Making that dream a reality took perseverance and hard work. The debutantes and their escorts endured five months of dance lessons and etiquette training, a requirement to take part in the cotillion.

"Learning the dances was definitely the hardest part," said Je'Naya Aydlett, 17, who will graduate this year from Edmondson Westside Vocational High School. "But once I got the steps down, it was smooth sailing."

The teen-agers started arriving at the downtown hotel at 3 p.m., nearly six hours before they would appear in front of hundreds of relatives, friends and city officials who had gathered in the Constellation Ballroom.

In a suite above the ballroom, an army of seamstresses made emergency alterations to hems, crinolines and bodices. As the debutantes waited to enter the ballroom, they practiced their curtsies -- a deep knee bend with the right leg extended behind.

"I even prayed that God would help me to remember all the steps," Foster said.

Although the elaborate rite of passage may call to mind exclusive society traditions, the Youth Cotillion does not focus on family status or income.
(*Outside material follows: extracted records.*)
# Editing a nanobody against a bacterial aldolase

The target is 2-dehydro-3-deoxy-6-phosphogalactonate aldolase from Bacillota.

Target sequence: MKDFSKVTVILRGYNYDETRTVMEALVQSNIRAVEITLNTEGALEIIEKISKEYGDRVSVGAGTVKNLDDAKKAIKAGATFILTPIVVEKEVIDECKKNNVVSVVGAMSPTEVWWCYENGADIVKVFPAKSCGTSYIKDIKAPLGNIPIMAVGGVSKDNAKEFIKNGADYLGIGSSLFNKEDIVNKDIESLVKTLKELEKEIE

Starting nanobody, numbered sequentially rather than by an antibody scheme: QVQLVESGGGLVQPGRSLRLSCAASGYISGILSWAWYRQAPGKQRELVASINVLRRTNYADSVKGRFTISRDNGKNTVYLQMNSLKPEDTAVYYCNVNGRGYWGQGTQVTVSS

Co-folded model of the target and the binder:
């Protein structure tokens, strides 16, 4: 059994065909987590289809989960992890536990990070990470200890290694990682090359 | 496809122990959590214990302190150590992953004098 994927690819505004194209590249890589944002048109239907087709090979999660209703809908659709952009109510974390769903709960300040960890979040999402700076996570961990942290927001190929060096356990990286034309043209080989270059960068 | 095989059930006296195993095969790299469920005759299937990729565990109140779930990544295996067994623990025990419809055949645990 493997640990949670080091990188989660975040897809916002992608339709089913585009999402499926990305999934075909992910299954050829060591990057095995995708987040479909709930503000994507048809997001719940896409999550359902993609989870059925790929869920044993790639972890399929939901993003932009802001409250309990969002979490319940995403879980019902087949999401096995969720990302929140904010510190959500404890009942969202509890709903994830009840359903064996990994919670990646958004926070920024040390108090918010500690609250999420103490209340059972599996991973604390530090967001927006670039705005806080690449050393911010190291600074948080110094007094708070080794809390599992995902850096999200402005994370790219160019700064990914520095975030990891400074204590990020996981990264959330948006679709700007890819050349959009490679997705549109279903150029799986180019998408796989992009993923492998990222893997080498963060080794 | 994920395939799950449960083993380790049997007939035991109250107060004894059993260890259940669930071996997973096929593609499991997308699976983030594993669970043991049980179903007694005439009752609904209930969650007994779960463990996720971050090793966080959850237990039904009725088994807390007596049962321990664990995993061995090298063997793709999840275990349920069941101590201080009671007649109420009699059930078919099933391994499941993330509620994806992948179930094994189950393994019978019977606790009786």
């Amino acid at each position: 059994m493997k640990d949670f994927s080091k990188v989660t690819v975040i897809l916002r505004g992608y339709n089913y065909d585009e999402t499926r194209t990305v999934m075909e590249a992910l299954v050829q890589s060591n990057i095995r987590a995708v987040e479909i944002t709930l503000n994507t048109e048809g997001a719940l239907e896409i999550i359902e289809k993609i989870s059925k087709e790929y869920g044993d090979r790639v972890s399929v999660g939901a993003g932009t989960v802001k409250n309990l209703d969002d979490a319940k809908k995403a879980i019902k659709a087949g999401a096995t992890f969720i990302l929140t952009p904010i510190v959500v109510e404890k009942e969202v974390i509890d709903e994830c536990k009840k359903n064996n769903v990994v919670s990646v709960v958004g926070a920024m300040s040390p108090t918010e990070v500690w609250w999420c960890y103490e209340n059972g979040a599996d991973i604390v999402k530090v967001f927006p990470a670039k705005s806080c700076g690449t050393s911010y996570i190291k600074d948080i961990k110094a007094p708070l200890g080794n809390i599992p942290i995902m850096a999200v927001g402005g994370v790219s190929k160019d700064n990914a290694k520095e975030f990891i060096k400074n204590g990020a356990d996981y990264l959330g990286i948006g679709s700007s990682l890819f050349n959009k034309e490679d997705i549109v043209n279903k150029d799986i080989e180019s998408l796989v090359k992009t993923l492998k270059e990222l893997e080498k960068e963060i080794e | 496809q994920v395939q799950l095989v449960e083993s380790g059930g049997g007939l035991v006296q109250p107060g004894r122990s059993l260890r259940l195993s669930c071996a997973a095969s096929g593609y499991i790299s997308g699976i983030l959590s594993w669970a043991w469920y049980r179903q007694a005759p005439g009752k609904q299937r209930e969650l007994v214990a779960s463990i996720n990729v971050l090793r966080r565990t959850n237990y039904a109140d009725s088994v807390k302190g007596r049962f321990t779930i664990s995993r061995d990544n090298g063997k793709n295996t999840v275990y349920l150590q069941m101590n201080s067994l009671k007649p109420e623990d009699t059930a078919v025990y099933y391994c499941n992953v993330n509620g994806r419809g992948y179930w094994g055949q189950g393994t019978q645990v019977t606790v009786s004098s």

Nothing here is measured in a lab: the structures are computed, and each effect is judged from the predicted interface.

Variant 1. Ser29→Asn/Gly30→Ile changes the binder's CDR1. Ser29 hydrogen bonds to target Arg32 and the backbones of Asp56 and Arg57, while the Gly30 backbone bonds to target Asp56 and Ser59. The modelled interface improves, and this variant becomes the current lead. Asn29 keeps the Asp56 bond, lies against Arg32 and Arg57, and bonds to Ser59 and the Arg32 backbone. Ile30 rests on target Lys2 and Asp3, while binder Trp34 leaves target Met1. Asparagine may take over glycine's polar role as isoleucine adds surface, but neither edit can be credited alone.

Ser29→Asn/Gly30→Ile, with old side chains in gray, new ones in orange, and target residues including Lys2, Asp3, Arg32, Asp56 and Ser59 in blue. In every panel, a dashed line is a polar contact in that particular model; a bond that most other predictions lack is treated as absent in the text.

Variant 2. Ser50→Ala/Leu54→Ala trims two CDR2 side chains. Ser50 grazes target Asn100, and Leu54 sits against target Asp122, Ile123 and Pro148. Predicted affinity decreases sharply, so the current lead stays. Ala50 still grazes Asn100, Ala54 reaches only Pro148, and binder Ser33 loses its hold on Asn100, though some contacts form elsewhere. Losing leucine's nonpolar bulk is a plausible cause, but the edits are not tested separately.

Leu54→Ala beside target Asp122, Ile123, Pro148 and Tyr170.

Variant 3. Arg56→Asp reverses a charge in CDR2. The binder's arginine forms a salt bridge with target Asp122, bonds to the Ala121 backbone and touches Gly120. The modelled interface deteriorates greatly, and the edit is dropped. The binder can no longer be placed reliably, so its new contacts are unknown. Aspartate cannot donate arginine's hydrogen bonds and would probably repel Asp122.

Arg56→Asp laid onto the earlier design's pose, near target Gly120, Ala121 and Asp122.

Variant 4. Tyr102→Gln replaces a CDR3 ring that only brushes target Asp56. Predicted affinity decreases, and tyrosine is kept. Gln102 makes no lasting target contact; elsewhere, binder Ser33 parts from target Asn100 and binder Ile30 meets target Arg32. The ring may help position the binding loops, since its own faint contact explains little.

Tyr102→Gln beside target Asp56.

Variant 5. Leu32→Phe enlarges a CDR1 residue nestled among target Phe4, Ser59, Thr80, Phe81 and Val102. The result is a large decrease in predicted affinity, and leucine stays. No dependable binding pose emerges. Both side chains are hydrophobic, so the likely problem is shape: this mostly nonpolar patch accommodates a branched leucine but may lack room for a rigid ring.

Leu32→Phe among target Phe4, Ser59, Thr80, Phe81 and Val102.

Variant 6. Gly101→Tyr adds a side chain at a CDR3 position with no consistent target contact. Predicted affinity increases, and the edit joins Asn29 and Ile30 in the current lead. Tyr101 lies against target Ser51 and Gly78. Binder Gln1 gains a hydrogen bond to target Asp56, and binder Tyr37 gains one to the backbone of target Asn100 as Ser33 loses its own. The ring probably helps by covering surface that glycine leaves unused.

Participants are recruited from the ranks of young people who volunteer as tutors and coaches, or do other work at city recreation centers.

"The goal is to teach the teen-agers how to meet life's challenges and be responsible citizens," said Marlyn J. Perritt, director of Baltimore's Department of Recreation and Parks, sponsor of the cotillion since its inception.

"My daughter was never one to be shy, but this has really taught her how to be a young lady," said Leslie Murphy, whose debutante daughter, Brandi, danced with her high school art teacher to "Turn Around" during the father-daughter dance -- just before the debutantes and their escorts performed an elaborate waltz.

"What I'll remember most about this experience is the people I've met," said Brandi, 17, who hopes to become a model or an actress. "I've really learned how to network, to reach out to others. And in the process, I made some wonderful friends."